О чём могли говорить они, двое бывших школьных друзей, или ещё не бывших, что занимало их мысли, чего они хотели и хотели ли вообще, после такого вкусного обеда, когда надо лечь и заснуть? У Шахимата было всё, мир харьковских обывателей, и мир муз, которым всё же нашлось место в этом городе, они восхищали, вдохновляли, и не требовали ничего для себя. Твори вечное, не заботься о суете. Были у одного из друзей, бывших ли, настоящих ли, кто скажет, чем мерить эту сторону отношений, и свои уже стены, своё гнездо, и свои вечера с теплотой взгляда, греющего душу. Было и будущее: оно пищало по ночам и заделывало пелёнки. Шахимат мог прогуляться, просто пройтись по Сумской, запросто подойти к поэту Тарасу Шевченко, в любое время года, в любое время суток.

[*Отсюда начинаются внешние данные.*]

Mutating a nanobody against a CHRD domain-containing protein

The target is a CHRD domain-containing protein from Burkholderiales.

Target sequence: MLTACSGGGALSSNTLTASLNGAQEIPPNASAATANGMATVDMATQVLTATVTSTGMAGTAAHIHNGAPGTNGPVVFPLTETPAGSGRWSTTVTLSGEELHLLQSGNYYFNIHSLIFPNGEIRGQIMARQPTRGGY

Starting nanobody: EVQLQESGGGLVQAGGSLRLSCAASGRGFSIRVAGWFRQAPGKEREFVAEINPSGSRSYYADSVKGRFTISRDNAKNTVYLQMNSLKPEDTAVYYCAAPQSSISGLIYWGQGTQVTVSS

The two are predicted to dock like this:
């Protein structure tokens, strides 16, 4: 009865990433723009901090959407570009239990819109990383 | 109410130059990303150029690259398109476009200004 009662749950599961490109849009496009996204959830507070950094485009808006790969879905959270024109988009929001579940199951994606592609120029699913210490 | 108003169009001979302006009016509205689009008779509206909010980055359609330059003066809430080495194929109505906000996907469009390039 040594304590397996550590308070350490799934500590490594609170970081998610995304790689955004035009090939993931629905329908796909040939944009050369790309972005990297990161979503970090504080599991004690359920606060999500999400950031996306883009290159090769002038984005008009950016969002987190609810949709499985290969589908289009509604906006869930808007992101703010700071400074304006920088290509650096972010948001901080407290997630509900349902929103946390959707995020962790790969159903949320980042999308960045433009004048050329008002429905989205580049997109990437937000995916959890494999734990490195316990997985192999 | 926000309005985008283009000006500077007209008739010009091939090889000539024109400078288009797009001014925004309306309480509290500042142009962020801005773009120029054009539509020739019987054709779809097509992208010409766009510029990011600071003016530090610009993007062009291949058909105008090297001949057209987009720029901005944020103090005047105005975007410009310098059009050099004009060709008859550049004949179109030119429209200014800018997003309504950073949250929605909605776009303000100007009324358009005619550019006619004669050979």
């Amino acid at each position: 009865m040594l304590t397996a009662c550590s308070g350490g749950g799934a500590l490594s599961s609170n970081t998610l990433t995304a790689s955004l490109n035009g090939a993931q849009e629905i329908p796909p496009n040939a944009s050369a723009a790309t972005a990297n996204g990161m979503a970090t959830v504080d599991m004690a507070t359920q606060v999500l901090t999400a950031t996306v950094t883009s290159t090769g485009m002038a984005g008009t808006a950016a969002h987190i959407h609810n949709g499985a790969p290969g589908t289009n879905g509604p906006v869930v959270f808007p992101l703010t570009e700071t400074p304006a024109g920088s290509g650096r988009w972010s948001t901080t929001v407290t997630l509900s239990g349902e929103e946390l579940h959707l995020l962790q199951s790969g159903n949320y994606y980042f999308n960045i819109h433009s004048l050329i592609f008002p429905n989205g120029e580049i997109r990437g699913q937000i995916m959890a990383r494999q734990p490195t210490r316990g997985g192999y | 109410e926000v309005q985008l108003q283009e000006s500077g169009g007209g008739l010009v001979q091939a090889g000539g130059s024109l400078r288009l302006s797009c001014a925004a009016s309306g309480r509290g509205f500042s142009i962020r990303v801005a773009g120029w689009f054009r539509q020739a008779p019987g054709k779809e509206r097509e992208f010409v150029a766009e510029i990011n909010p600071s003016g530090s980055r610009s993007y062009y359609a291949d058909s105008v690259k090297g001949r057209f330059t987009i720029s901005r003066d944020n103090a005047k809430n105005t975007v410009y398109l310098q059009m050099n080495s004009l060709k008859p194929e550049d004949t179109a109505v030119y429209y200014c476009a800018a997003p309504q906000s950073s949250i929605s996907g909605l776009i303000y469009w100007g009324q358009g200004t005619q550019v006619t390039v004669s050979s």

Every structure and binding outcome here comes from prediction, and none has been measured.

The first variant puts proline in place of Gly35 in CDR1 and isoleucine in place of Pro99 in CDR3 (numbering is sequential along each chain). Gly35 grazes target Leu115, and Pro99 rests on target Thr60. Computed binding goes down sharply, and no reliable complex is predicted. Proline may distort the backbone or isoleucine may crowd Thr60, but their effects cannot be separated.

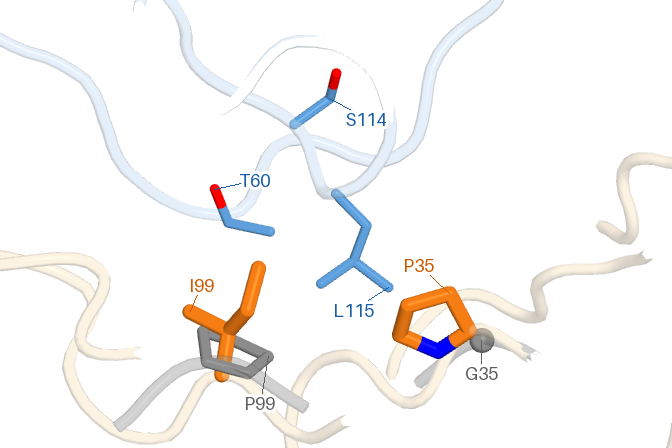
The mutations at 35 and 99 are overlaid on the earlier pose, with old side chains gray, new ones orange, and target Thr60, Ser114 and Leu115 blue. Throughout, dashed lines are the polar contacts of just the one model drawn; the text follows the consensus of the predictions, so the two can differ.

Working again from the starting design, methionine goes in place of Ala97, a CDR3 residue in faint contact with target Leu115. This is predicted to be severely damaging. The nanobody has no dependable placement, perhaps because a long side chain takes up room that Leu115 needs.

Шахимат остался тут, здесь, навсегда, и куда бы ни двинул он, даже в бар «Ветерок», вместе с ним, под ручку шагала вечность, а школьный друг его был выкинут за борт, вышвырнут туда, где вечность и не валялась, да и сама жизнь была сплошная, непрерывная ночная смена, труд его, уничтожающий в человеке сначала незаметно, исподтишка, всё человеческое, потом, очень скоро, выжигал пустыню в душе, не оставлял там ничего, ни большого чувства, ни чахлого чувствечка. Такая работа была нужна для того, чтобы кормить богатых, которых ни по каким документам пока не было, это через какое-то время появятся нужные бумаги, а неимущие, кормившие трутней, трудились самозабвенно, чтоб хозяева благосклонно улыбнулись им хоть раз в жизни, гнули спины, зарабатывали язву, гастриты, артриты и бронхиты, а, если повезёт, то и другое: грыжу, головную боль, болезнь Паркинсона и болезнь Хомякова, а также остальные болезни, неполный список которых можно найти в медицинском энциклопедическом словаре. А когда хозяин или хозяева давали отмашку: «Отдыхать», — то люди летели сломя голову, бежали наперегонки, хватали дурманящее зелье, и пили, пили его до забытья. Ведь им тоже было положено счастье. Одна маленькая вонючая чайная ложечка.